Wasn't there an idea to have a separate encrypted user store with a
key that is only in ram?  When a person turns off their node or
computer the user store is essentially unreadable and would be erased
on next start-up?  Locally requested content would only be kept there.

On 9/22/05, Matthew Toseland <toad at amphibian.dyndns.org> wrote:
> On Thu, Sep 22, 2005 at 10:39:33PM +0100, Volodya Mozhenkov wrote:
> > Matthew Toseland wrote:
> > >That's not the point. We already intend to make HTL=0 attacks
> > >infeasible, and they go well beyond datastore probing (think social
> > >engineering with NIM forms, Frost posts; put a different KSK/SSK on each
> > >node).
> > >
> > >The point is, you can still time it, and there's no real way to beat
> > >timing attacks in this area.
> >
> > I'm getting lost once again.
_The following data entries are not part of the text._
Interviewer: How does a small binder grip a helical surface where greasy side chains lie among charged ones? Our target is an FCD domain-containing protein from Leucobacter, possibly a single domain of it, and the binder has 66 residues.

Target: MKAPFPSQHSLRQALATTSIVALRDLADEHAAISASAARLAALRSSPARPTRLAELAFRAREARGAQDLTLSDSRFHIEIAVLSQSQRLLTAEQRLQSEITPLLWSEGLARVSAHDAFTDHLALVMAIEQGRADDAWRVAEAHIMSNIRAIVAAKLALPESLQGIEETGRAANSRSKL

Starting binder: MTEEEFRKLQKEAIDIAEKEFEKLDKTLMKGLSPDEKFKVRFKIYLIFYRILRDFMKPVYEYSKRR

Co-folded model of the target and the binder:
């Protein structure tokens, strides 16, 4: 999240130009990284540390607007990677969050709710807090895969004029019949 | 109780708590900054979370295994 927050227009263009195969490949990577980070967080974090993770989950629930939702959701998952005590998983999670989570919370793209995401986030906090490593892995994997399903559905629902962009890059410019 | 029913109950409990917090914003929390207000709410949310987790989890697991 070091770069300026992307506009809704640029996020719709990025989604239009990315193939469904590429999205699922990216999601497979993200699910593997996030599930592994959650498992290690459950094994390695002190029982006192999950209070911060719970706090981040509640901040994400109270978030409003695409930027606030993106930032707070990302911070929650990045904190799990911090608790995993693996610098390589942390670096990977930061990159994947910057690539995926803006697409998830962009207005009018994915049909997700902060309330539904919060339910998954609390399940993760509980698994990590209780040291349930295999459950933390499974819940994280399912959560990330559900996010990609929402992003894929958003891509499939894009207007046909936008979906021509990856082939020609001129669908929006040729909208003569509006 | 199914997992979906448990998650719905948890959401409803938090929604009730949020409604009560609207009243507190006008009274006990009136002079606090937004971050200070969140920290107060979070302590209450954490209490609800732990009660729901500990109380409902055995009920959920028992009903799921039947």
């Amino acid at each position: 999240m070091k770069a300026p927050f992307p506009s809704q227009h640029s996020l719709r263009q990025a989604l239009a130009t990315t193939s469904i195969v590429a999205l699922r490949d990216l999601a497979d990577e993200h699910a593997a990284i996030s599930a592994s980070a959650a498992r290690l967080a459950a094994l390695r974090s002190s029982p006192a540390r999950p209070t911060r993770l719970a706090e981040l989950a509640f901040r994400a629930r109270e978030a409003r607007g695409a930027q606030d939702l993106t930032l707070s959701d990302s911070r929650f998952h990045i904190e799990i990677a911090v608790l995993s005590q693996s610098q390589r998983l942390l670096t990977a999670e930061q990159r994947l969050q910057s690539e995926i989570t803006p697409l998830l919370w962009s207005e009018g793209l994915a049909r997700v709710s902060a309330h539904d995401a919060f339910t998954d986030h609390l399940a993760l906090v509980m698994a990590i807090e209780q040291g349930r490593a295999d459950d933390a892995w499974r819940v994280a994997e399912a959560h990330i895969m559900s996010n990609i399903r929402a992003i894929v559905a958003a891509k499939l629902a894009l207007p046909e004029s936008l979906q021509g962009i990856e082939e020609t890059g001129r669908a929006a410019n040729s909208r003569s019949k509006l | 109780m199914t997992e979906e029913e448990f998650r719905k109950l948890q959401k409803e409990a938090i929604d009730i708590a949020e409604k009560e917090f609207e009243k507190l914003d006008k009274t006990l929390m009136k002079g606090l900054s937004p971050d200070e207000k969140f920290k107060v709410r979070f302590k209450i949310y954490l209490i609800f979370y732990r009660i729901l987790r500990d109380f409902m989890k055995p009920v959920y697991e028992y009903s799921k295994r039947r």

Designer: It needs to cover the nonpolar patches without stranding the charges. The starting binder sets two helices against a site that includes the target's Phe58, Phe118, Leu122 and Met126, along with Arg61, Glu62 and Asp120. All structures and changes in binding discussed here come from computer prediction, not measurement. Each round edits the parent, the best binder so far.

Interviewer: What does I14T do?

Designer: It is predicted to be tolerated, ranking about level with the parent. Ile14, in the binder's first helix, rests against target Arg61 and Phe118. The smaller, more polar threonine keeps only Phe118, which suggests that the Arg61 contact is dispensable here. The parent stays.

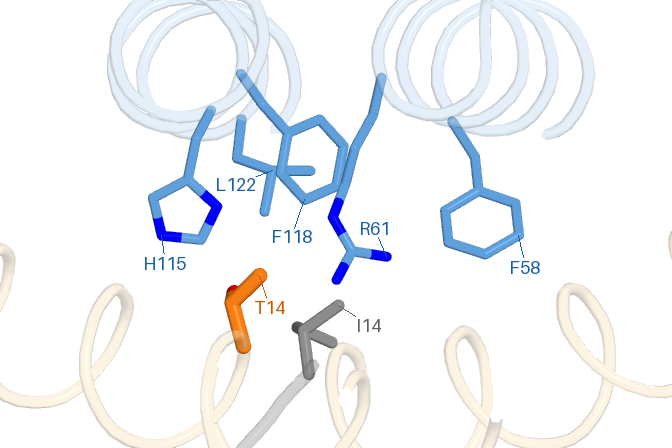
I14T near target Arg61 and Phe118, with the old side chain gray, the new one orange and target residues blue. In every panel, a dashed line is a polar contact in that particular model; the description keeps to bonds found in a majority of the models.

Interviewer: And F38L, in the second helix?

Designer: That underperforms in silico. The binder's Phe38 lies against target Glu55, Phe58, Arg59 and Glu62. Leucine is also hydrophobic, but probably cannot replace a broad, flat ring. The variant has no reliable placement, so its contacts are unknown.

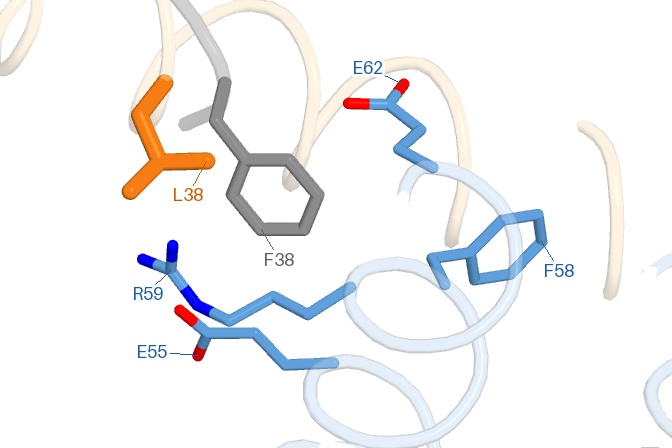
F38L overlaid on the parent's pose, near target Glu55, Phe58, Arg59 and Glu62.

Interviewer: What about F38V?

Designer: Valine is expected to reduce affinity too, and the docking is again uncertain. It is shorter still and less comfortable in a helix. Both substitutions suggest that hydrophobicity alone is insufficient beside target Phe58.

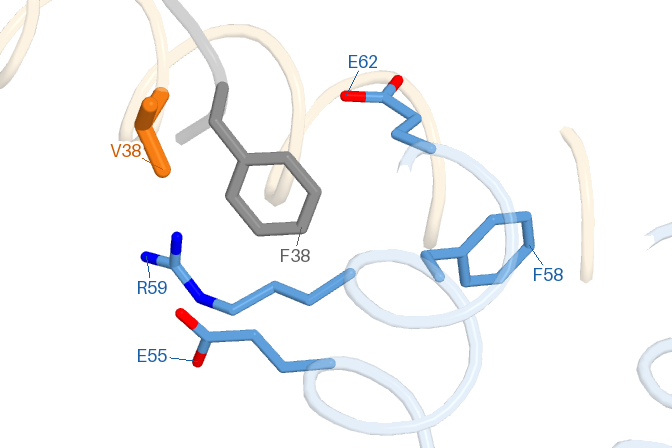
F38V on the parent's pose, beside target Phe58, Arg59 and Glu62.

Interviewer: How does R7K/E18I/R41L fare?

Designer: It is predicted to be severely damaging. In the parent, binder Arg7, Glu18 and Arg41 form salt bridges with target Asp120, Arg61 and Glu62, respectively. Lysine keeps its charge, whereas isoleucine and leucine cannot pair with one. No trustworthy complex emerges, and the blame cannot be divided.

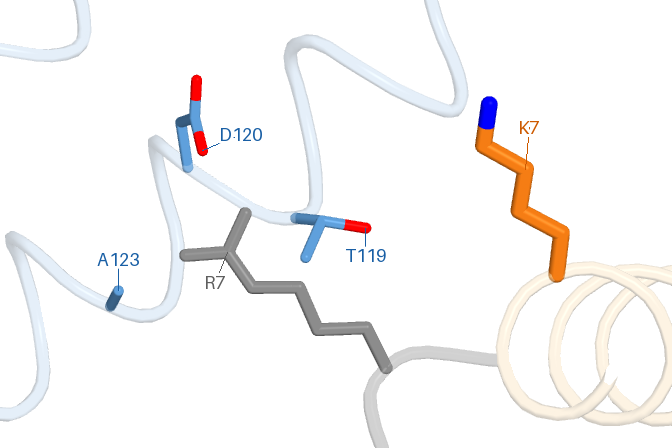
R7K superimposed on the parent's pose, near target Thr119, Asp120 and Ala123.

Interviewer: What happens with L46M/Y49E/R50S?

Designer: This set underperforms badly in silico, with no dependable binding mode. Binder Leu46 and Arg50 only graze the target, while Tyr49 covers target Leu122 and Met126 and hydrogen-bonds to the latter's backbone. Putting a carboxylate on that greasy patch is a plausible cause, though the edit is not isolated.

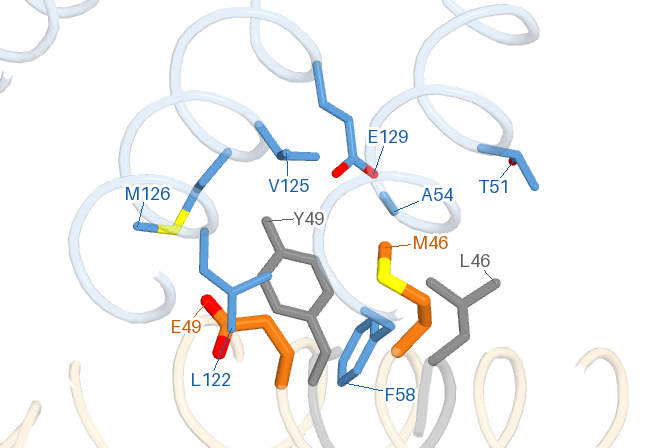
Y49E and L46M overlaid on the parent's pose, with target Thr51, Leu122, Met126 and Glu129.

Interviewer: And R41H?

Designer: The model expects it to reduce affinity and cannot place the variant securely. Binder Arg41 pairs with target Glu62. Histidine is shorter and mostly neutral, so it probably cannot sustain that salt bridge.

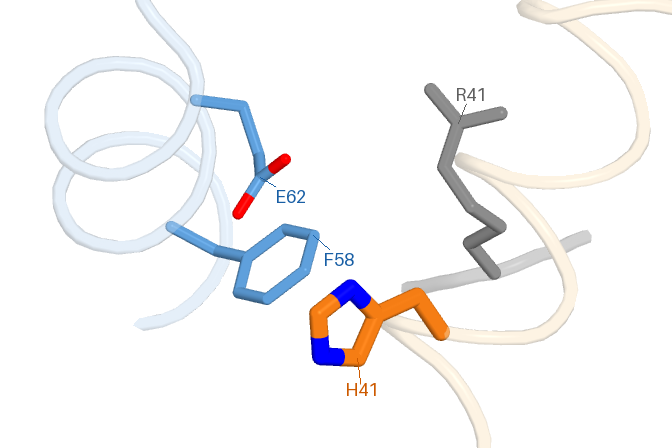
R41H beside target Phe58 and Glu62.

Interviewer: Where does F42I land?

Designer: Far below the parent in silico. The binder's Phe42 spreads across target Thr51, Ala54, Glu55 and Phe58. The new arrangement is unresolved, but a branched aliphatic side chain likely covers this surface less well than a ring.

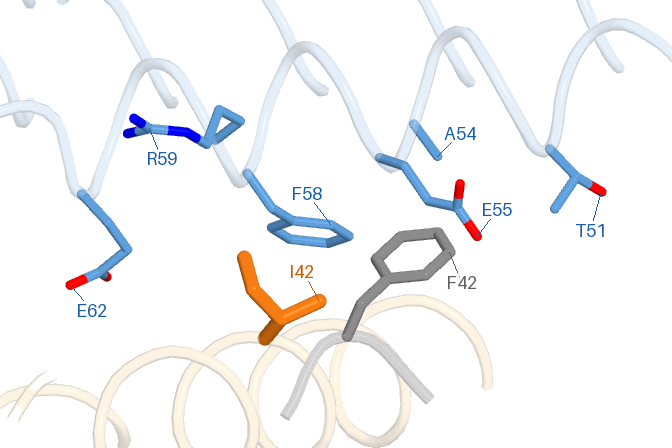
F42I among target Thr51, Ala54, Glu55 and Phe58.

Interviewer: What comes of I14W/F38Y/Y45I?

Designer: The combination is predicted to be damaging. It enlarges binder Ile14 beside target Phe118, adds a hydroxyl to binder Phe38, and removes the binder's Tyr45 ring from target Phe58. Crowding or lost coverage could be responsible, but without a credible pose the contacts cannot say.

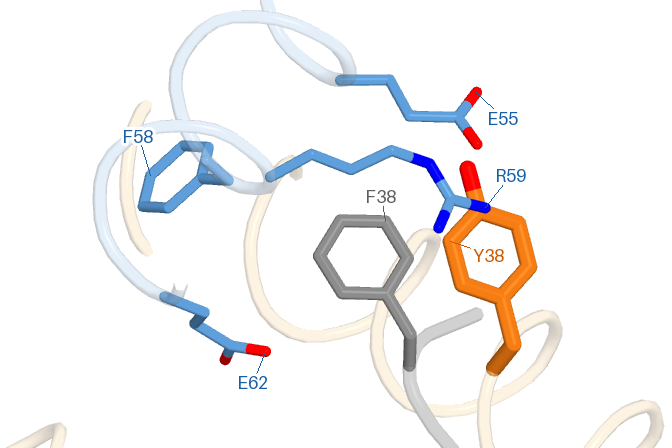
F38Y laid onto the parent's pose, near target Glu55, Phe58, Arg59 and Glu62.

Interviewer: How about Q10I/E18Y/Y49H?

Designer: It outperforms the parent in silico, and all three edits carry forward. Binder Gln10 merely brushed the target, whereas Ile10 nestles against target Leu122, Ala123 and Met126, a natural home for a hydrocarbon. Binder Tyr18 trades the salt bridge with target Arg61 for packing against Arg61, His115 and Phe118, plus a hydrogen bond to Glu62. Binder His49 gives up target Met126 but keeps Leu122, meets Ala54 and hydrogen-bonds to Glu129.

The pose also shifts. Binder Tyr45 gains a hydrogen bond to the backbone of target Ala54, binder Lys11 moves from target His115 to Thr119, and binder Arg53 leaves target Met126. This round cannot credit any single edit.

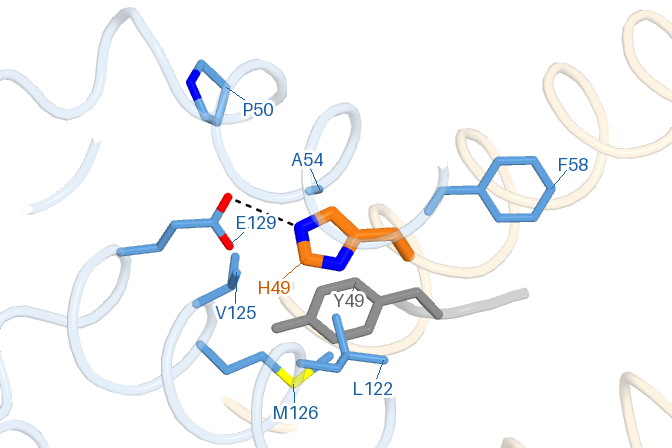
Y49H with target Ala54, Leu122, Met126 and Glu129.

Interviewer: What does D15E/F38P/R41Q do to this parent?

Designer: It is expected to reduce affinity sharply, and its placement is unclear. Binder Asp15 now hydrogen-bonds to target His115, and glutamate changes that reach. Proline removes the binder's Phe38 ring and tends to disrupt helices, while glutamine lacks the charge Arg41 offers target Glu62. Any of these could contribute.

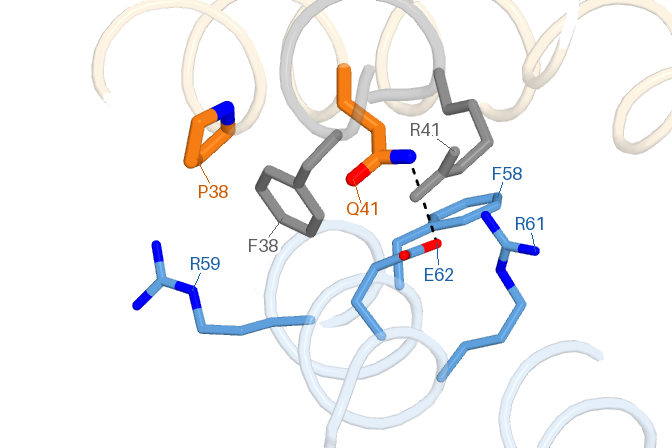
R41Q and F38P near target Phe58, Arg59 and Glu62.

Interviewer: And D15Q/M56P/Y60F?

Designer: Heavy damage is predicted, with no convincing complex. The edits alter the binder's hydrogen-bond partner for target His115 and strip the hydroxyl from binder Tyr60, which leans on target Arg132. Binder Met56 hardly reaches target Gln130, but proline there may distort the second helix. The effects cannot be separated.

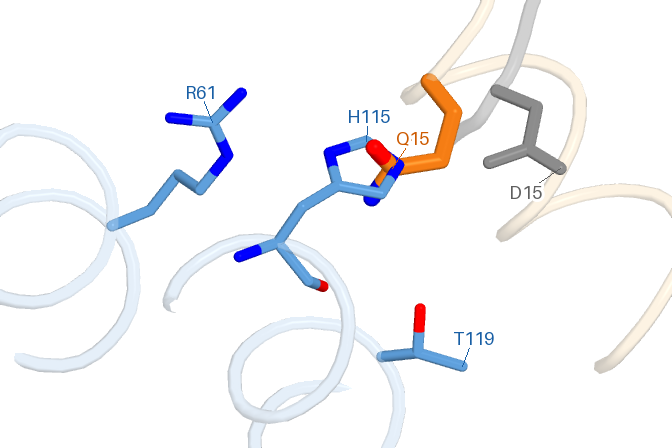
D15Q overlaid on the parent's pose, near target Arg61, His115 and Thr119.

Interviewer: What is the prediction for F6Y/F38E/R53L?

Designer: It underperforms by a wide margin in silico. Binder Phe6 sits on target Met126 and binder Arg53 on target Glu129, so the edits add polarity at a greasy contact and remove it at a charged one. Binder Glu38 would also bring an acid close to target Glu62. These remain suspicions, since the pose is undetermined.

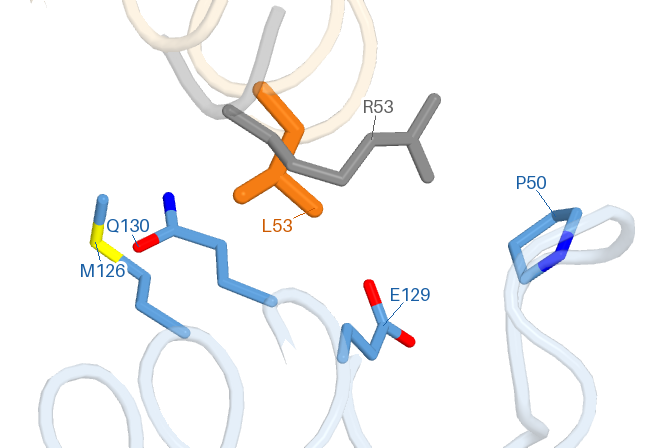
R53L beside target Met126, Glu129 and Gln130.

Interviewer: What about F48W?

First i don't understand why that is not the
> > point, since if you simply not cache the data if it was requested locally,
> > then if it somehow can be proven that your node has requested the block,
> > and it is not in the datastore, then you were the requester; that
> > compromises anonymity, not increases it. Second, i don't see what you have
> > meant by the social engineering with nim/frost.
>
> If they bust your node and get your store, or even if they can probe it,
> then they can prove what you've been downloading, with some degree of
> confidence (because you have *all of it*). This is the Register attack.
> This is what not caching locally requested files is working against.
> --
> Matthew J Toseland - toad at amphibian.dyndns.org
> Freenet Project Official Codemonkey - http://freenetproject.org/
> ICTHUS - Nothing is impossible. Our Boss says so.